__SUPPLIED ENTRIES__:
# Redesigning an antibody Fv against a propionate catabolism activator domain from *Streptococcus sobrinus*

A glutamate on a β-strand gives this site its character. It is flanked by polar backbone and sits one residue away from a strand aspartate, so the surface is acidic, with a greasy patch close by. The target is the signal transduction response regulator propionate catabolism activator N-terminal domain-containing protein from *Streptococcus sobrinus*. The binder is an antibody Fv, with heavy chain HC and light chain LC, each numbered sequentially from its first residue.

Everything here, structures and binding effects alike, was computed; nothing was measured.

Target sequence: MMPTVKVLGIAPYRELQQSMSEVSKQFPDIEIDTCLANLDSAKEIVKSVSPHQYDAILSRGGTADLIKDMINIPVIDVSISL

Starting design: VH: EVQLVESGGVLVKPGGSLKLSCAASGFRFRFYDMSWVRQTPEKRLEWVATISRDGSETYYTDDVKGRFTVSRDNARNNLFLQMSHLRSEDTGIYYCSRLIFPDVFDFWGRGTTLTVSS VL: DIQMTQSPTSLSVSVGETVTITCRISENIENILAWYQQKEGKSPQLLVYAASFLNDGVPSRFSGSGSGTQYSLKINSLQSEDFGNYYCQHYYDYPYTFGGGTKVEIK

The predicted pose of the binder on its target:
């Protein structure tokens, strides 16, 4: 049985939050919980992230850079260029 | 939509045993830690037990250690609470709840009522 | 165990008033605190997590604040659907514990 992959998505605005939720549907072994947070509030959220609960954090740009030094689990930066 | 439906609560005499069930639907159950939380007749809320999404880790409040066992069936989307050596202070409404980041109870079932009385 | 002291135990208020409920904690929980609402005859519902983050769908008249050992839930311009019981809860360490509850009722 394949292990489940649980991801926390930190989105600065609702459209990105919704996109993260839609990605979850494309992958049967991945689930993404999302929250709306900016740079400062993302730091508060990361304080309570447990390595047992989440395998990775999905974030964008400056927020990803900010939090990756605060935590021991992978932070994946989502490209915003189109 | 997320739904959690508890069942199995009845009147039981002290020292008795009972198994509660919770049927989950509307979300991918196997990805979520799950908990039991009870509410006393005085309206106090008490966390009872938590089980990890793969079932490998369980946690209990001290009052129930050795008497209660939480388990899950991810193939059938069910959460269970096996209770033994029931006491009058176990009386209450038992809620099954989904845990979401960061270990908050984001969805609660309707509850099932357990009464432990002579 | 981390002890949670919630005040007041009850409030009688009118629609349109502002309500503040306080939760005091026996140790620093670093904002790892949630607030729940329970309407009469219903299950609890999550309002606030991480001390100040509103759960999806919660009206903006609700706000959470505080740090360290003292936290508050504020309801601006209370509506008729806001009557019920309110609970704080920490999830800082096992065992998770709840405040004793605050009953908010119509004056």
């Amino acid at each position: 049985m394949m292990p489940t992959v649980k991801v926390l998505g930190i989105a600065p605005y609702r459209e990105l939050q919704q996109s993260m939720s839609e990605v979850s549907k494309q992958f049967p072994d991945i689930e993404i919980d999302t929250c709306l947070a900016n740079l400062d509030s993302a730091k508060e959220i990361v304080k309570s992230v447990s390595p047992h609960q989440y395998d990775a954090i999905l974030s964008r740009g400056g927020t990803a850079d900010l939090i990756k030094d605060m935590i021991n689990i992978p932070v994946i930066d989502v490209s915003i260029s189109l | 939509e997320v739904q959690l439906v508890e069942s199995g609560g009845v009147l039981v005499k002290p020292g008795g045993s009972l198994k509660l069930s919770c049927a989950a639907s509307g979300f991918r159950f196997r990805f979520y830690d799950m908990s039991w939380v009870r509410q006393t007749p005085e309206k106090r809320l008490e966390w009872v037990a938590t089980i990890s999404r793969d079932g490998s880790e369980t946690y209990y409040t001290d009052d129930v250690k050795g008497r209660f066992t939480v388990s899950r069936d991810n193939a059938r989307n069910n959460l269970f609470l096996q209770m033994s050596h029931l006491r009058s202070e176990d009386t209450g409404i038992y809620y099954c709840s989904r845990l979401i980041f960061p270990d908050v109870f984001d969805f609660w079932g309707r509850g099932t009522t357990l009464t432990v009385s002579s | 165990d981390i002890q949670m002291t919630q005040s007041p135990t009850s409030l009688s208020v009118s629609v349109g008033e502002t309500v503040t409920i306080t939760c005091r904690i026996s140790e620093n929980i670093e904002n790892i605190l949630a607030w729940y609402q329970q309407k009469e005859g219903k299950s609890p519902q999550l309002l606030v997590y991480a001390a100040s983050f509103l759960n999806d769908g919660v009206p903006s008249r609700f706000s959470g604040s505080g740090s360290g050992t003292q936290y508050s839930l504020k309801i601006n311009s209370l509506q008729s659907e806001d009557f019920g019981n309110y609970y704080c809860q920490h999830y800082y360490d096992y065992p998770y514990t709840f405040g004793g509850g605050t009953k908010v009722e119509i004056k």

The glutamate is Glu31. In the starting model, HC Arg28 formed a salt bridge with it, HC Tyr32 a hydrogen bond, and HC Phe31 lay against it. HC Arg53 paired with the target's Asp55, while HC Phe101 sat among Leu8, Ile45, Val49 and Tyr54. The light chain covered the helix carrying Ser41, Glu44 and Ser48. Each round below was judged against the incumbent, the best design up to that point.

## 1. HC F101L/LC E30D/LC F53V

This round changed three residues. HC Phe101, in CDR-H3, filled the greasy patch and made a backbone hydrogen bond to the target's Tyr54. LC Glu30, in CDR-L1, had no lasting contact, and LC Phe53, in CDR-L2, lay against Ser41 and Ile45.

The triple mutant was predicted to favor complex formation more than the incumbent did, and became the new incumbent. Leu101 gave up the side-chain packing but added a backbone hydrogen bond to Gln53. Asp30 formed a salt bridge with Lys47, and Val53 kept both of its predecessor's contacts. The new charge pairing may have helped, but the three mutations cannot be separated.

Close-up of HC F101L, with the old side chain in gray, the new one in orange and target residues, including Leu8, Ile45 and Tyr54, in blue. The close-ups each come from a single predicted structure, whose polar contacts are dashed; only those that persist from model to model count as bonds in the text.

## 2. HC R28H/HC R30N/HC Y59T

__WORK ITEM__:
Of the lines above, retype only those from the line containing "A glutamate on" through the line containing "The predicted pose", including both, exactly.

__TASK ANSWER__:
A glutamate on a β-strand gives this site its character. It is flanked by polar backbone and sits one residue away from a strand aspartate, so the surface is acidic, with a greasy patch close by. The target is the signal transduction response regulator propionate catabolism activator N-terminal domain-containing protein from *Streptococcus sobrinus*. The binder is an antibody Fv, with heavy chain HC and light chain LC, each numbered sequentially from its first residue.

Everything here, structures and binding effects alike, was computed; nothing was measured.

Target sequence: MMPTVKVLGIAPYRELQQSMSEVSKQFPDIEIDTCLANLDSAKEIVKSVSPHQYDAILSRGGTADLIKDMINIPVIDVSISL

Starting design: VH: EVQLVESGGVLVKPGGSLKLSCAASGFRFRFYDMSWVRQTPEKRLEWVATISRDGSETYYTDDVKGRFTVSRDNARNNLFLQMSHLRSEDTGIYYCSRLIFPDVFDFWGRGTTLTVSS VL: DIQMTQSPTSLSVSVGETVTITCRISENIENILAWYQQKEGKSPQLLVYAASFLNDGVPSRFSGSGSGTQYSLKINSLQSEDFGNYYCQHYYDYPYTFGGGTKVEIK

The predicted pose of the binder on its target:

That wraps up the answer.